Standard Medicare Drug Coverage
Minimum required prescription drug coverage under Part D.
Standing Referral
Referral from your PCP valid for multiple specialist visits without getting a new one each time.
Start Date
First day your health coverage goes into effect.
State Health Insurance Assistance Program (SHIP)
Provides local Medicare counseling.
State Insurance Department
Regulates insurance providers in your state.

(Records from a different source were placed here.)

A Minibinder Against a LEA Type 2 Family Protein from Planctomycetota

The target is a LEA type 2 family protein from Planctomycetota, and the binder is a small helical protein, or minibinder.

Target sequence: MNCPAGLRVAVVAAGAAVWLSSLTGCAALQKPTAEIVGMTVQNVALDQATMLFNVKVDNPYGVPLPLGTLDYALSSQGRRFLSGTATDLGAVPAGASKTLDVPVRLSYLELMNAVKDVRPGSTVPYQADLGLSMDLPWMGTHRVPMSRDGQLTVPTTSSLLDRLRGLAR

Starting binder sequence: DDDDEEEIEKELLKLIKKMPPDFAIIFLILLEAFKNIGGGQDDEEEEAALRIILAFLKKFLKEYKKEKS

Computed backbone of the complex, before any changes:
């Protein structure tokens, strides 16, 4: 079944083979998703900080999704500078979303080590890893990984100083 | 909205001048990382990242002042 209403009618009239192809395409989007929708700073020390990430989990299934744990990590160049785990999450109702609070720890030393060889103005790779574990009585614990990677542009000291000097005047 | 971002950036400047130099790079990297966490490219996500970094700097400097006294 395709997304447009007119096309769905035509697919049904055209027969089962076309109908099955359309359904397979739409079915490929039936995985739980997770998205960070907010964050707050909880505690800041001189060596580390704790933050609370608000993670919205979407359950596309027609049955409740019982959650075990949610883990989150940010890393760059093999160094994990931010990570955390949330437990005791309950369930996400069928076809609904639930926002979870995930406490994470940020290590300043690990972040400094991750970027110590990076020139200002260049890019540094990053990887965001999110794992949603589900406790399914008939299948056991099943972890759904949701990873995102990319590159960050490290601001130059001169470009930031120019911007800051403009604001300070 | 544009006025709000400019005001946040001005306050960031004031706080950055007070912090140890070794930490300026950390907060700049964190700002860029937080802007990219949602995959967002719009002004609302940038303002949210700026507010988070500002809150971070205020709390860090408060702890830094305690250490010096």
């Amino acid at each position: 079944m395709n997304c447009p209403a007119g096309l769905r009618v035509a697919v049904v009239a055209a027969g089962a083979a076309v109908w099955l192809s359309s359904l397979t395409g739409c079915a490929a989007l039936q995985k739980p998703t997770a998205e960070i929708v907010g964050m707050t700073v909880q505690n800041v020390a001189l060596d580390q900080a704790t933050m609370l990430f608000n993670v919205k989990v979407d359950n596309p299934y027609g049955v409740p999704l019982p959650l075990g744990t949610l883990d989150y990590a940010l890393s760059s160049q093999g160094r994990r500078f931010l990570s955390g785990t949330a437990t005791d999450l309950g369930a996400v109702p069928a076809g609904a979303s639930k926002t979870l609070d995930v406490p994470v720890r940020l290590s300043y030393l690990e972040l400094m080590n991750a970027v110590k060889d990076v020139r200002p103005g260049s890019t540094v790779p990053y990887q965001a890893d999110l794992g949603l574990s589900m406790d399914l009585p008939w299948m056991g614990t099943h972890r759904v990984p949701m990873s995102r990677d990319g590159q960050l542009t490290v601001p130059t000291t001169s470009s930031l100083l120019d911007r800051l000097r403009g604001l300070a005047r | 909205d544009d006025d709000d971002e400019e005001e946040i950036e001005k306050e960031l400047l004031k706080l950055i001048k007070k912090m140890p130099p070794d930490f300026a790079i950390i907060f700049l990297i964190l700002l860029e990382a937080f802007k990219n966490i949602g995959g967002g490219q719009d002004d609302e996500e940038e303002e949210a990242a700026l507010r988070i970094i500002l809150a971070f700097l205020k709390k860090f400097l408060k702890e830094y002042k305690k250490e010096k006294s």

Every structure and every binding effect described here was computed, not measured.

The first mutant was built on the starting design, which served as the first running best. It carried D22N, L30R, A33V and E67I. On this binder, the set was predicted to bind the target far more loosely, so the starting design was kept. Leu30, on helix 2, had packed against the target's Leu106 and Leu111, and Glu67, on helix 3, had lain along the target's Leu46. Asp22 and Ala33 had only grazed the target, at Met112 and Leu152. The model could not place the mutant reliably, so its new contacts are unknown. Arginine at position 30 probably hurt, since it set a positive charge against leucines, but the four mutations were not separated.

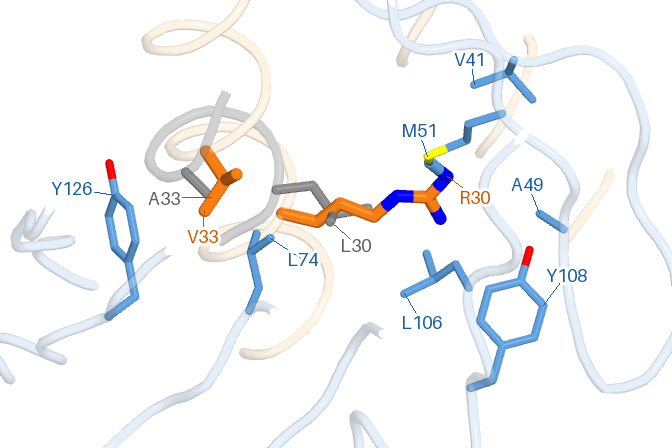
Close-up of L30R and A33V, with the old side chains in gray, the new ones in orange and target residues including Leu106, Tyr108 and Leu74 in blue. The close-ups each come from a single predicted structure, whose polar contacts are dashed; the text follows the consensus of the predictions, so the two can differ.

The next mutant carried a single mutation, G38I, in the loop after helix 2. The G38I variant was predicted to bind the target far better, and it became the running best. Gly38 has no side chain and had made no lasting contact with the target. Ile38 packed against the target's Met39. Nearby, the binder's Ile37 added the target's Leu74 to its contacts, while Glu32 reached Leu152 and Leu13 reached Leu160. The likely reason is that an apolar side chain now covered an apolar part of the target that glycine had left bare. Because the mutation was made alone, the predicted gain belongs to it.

State Medical Assistance Office
Administers Medicaid in your state. Can help apply.
State Survey Agency
State agency reviewing Medicare/Medicaid participating providers/facilities.
Step Therapy
Program that requires trying less expensive drugs first.
Stop-Loss Coverage
Employer coverage for claims exceeding a high threshold.
Subscriber
Person (often the employee) who enrolls in a health plan.
Subscriber Card
Insurance card with your plan info that you show providers.
Substance Abuse
Harmful drinking or drug use.
Substance Use Disorder
Illness from alcohol or drug abuse/misuse.

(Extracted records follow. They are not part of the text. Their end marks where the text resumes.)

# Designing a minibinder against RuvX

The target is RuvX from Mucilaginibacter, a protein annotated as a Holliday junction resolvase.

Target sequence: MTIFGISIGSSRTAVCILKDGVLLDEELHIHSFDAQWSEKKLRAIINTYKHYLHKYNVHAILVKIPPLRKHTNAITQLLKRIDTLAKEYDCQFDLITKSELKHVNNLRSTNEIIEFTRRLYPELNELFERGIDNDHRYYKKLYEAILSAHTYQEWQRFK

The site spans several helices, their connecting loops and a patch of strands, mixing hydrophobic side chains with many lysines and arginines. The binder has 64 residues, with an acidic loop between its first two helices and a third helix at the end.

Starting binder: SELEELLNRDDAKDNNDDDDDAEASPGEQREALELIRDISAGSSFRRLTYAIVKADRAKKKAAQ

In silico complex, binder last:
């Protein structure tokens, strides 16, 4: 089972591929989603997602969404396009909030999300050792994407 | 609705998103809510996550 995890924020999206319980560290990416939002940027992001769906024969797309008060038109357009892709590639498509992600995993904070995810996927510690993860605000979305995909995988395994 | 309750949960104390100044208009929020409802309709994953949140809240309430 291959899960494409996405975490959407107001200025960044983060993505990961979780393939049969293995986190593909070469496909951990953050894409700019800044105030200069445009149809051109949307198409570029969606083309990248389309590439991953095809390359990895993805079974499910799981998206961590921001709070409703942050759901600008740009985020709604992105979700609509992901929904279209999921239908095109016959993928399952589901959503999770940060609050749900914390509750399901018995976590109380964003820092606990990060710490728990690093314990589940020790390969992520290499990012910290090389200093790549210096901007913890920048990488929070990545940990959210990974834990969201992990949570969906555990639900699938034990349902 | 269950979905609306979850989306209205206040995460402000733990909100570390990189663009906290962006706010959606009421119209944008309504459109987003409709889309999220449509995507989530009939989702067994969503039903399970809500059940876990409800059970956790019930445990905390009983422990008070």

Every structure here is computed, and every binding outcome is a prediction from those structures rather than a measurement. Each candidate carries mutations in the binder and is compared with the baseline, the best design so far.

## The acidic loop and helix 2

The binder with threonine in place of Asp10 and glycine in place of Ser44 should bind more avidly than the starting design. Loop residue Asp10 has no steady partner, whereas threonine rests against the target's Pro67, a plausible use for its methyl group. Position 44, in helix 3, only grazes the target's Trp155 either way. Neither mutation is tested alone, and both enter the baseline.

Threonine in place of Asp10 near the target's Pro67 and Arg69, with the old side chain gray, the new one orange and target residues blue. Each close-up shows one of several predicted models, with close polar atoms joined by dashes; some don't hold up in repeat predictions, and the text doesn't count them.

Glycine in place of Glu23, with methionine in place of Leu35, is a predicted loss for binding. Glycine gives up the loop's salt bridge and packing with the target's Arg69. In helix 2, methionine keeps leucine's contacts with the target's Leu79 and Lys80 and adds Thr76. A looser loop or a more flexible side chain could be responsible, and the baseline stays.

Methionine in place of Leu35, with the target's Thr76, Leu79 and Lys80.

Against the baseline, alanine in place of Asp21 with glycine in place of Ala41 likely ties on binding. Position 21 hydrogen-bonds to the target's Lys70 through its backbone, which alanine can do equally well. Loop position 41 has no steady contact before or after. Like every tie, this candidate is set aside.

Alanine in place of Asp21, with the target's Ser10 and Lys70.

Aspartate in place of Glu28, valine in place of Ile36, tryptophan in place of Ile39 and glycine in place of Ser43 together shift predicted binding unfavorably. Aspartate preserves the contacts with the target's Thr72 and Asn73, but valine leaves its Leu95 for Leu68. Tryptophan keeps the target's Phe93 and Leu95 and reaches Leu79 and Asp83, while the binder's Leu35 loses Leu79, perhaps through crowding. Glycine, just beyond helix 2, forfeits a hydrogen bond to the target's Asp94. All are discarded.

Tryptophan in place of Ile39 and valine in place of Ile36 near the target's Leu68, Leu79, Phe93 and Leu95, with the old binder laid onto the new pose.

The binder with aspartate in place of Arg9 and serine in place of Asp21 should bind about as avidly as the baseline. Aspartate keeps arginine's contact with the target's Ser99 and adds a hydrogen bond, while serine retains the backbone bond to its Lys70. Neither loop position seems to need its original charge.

Summary of Benefits and Coverage
Summary of a plan’s covered services and cost shares.
Summary Plan Description
Document on health plan benefits, processes and rights.
Supplemental Insurance
Extra coverage beyond your basic insurance plan.
Survivor Benefit
Life insurance payment that goes to your beneficiary when you die.
T
Telemedicine
Remote health services via technology for minor acute conditions.
Term Life Insurance
Life insurance covering a set period of time.
Therapeutic Alternative
Different medication that treats the same condition.
Third-Party Administrator
Company contracted to administer group benefits.
Traditional Plan
Type of plan that lets you see any licensed provider but you pay more out-of-pocket.
Transaction Date
When an HSA or FSA withdrawal or deposit happens.
Transition of Care
Temporary coverage from non-network providers after switching plans.
Transitional Care
Temporary coverage from non-network providers after switching plans.
TRICARE
Military health benefits program.
TRICARE For Life
Extra coverage for military retirees with Medicare.
True Out-of-Pocket Costs
Your total costs for Medicare Part D drugs.
U
Urgent Care
Walk-in clinics for immediate care when your doctor isn’t available.

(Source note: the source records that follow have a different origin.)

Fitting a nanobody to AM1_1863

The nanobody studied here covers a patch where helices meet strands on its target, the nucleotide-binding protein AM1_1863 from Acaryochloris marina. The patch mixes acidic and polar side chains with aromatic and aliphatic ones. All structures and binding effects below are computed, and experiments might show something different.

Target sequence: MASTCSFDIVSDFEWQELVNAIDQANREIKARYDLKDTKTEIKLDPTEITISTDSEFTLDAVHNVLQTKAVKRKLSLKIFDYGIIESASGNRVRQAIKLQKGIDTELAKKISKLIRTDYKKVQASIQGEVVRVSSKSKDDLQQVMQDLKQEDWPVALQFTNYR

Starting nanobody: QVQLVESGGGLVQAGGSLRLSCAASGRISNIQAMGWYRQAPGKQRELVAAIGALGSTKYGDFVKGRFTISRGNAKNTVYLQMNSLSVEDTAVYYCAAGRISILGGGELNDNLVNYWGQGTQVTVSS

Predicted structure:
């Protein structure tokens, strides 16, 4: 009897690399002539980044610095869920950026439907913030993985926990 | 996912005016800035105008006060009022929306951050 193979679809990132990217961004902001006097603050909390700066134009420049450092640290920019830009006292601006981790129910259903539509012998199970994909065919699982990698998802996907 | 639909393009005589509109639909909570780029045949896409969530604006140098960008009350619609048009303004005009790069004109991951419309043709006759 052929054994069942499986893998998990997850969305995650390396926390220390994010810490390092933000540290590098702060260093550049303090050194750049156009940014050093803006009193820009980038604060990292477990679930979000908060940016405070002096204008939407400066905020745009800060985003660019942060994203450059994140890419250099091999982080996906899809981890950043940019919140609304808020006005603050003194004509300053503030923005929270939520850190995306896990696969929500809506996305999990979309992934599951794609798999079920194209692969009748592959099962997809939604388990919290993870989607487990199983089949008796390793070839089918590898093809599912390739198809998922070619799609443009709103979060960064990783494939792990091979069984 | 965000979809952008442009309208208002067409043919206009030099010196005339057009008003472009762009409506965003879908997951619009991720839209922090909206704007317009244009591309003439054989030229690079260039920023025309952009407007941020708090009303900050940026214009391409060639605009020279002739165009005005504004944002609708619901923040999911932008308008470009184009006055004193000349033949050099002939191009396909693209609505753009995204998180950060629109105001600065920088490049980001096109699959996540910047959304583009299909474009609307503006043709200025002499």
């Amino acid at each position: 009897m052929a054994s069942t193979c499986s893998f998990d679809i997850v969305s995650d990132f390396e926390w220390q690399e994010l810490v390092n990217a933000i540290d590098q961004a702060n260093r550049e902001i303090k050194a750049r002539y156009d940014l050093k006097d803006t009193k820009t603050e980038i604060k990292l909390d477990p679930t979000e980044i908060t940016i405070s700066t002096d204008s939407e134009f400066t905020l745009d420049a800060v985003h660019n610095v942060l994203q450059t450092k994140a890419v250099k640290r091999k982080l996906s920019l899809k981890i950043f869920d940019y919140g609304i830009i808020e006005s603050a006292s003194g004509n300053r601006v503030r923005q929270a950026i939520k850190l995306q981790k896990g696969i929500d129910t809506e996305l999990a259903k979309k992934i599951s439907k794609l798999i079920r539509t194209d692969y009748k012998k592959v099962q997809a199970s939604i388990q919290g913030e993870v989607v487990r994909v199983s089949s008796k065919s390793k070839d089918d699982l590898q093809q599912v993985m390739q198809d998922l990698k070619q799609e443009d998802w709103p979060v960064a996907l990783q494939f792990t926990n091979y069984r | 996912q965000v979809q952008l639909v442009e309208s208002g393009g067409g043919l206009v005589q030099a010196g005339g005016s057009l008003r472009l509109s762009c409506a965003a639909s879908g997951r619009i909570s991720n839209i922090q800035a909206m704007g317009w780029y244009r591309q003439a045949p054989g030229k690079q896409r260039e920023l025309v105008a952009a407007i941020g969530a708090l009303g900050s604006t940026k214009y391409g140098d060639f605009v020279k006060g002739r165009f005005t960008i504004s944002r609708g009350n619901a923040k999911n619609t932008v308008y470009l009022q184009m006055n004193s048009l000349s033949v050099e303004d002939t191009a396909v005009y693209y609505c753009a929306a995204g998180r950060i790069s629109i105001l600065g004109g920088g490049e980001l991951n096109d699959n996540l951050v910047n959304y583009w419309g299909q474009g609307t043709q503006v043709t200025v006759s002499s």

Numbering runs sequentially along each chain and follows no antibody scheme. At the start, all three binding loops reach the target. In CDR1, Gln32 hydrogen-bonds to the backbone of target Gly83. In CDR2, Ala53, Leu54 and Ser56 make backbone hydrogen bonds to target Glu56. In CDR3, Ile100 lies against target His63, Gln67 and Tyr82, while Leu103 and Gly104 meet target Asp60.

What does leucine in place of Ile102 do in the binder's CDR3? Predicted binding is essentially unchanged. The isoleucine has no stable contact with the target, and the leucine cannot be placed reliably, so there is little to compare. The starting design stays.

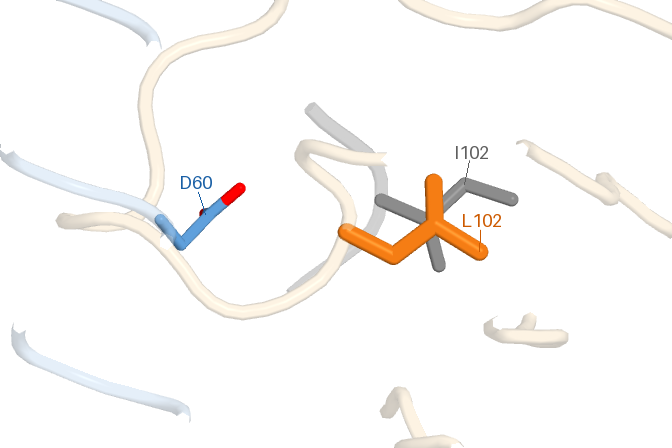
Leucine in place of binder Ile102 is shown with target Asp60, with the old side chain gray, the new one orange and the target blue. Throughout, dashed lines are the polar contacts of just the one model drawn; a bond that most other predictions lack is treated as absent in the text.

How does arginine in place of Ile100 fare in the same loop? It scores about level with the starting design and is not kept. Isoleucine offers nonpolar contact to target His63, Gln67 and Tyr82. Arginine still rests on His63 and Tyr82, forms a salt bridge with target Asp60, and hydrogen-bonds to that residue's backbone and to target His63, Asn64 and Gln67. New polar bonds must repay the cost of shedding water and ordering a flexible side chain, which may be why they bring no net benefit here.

Usual, Customary and Reasonable Charge
Typical cost of service in a geographic area.
V
Vision Coverage
Extra insurance to get routine eye exams and glasses/contacts.
Voluntary Benefits
Additional coverage you can choose
W
Waiting Period
Time between starting a job and being eligible for health benefits.
Waiver of Premium
Option to stop paying premiums for employer coverage if disabled.
Whole Life Insurance
Lifelong life insurance policy that builds cash value.
Worker’s Compensation
Benefits if you’re injured or ill because of your job.